Length Scale of the Spin Seebeck Effect

• Main Authors: Kehlberger, Andreas (Author), Ritzmann, Ulrike (Author), Hinzke, Denise (Author), Guo, Er-Jia (Author), Cramer, Joel (Author), Jakob, Gerhard (Author), Ross, Caroline A. (Contributor), Jungfleisch, Matthias B. (Author), Hillebrands, Burkard (Author), Nowak, Ulrich (Author), Klaui, Mathias (Author), Onbasli, Mehmet Cengiz (Contributor), Kim, Donghun (Contributor)

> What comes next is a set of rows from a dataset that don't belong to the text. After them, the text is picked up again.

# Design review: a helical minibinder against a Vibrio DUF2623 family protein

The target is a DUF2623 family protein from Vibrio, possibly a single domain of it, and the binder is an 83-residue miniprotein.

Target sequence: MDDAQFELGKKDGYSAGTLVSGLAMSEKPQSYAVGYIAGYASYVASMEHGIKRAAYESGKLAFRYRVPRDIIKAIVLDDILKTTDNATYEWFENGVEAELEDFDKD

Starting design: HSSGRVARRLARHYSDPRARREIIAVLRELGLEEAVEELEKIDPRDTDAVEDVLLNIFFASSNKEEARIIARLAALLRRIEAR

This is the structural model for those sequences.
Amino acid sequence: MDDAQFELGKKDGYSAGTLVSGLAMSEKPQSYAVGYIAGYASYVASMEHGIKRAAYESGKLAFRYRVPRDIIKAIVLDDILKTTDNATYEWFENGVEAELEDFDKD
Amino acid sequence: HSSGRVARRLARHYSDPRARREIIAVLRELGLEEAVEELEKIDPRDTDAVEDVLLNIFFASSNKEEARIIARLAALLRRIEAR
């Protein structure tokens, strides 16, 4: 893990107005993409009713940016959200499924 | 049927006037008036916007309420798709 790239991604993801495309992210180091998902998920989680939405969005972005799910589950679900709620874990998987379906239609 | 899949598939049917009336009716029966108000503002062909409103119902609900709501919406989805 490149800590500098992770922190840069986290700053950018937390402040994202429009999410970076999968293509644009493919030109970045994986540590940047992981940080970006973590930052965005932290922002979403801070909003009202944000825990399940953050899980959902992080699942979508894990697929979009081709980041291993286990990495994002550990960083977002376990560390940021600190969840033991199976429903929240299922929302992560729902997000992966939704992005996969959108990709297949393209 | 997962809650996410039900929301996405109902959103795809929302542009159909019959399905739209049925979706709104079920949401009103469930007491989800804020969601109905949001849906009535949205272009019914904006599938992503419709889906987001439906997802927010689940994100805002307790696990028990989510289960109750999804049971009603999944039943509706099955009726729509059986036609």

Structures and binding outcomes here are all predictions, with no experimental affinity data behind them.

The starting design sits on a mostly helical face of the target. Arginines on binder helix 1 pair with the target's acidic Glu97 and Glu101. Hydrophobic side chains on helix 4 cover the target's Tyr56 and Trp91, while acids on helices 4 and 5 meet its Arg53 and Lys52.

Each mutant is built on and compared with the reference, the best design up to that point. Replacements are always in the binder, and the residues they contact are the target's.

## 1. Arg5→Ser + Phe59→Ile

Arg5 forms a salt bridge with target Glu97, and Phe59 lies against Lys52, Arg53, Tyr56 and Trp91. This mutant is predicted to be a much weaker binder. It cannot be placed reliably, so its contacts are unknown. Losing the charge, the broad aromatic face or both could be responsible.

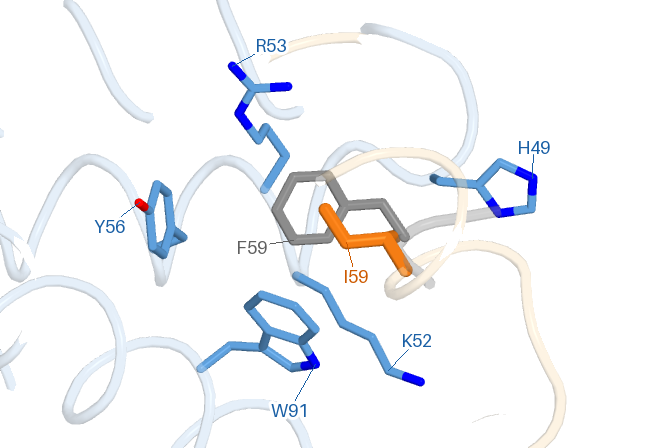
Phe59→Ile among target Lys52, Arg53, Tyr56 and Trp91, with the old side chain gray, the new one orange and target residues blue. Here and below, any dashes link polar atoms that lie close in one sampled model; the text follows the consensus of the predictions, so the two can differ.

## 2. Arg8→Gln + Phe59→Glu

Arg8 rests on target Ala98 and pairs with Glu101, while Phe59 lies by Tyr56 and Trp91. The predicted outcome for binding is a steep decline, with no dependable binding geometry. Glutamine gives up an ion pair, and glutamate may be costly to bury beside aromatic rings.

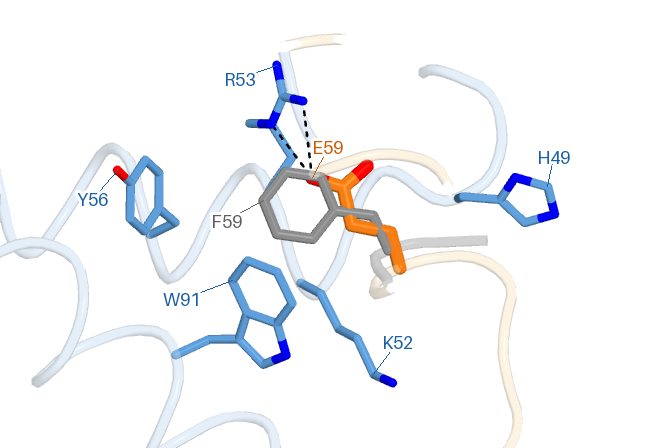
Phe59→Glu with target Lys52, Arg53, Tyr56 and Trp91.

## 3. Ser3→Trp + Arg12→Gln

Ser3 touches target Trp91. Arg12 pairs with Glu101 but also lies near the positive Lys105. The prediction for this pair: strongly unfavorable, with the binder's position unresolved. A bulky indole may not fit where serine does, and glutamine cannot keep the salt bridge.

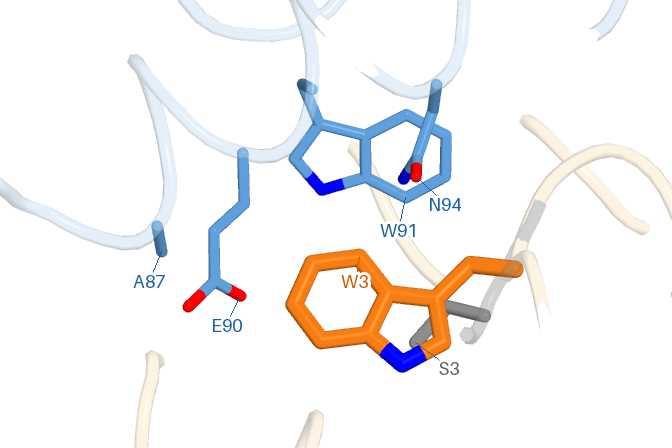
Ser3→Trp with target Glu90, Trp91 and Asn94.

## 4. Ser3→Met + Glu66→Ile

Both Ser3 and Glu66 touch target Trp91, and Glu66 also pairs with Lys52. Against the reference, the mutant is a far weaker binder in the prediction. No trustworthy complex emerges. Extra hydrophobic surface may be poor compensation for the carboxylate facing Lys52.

• Other Authors: Massachusetts Institute of Technology. Department of Materials Science and Engineering (Contributor)
• Format: Article
• Language: English
• Published: American Physical Society, 2015-09-01T16:50:28Z.
• Subjects: Article
• Online Access: Get fulltext

 We investigate the origin of the spin Seebeck effect in yttrium iron garnet (YIG) samples for film thicknesses from 20 nm to 50  μm at room temperature and 50 K. Our results reveal a characteristic increase of the longitudinal spin Seebeck effect amplitude with the thickness of the insulating ferrimagnetic YIG, which levels off at a critical thickness that increases with decreasing temperature. The observed behavior cannot be explained as an interface effect or by variations of the material parameters. Comparison to numerical simulations of thermal magnonic spin currents yields qualitative agreement for the thickness dependence resulting from the finite magnon propagation length. This allows us to trace the origin of the observed signals to genuine bulk magnonic spin currents due to the spin Seebeck effect ruling out an interface origin and allowing us to gauge the reach of thermally excited magnons in this system for different temperatures. At low temperature, even quantitative agreement with the simulations is found.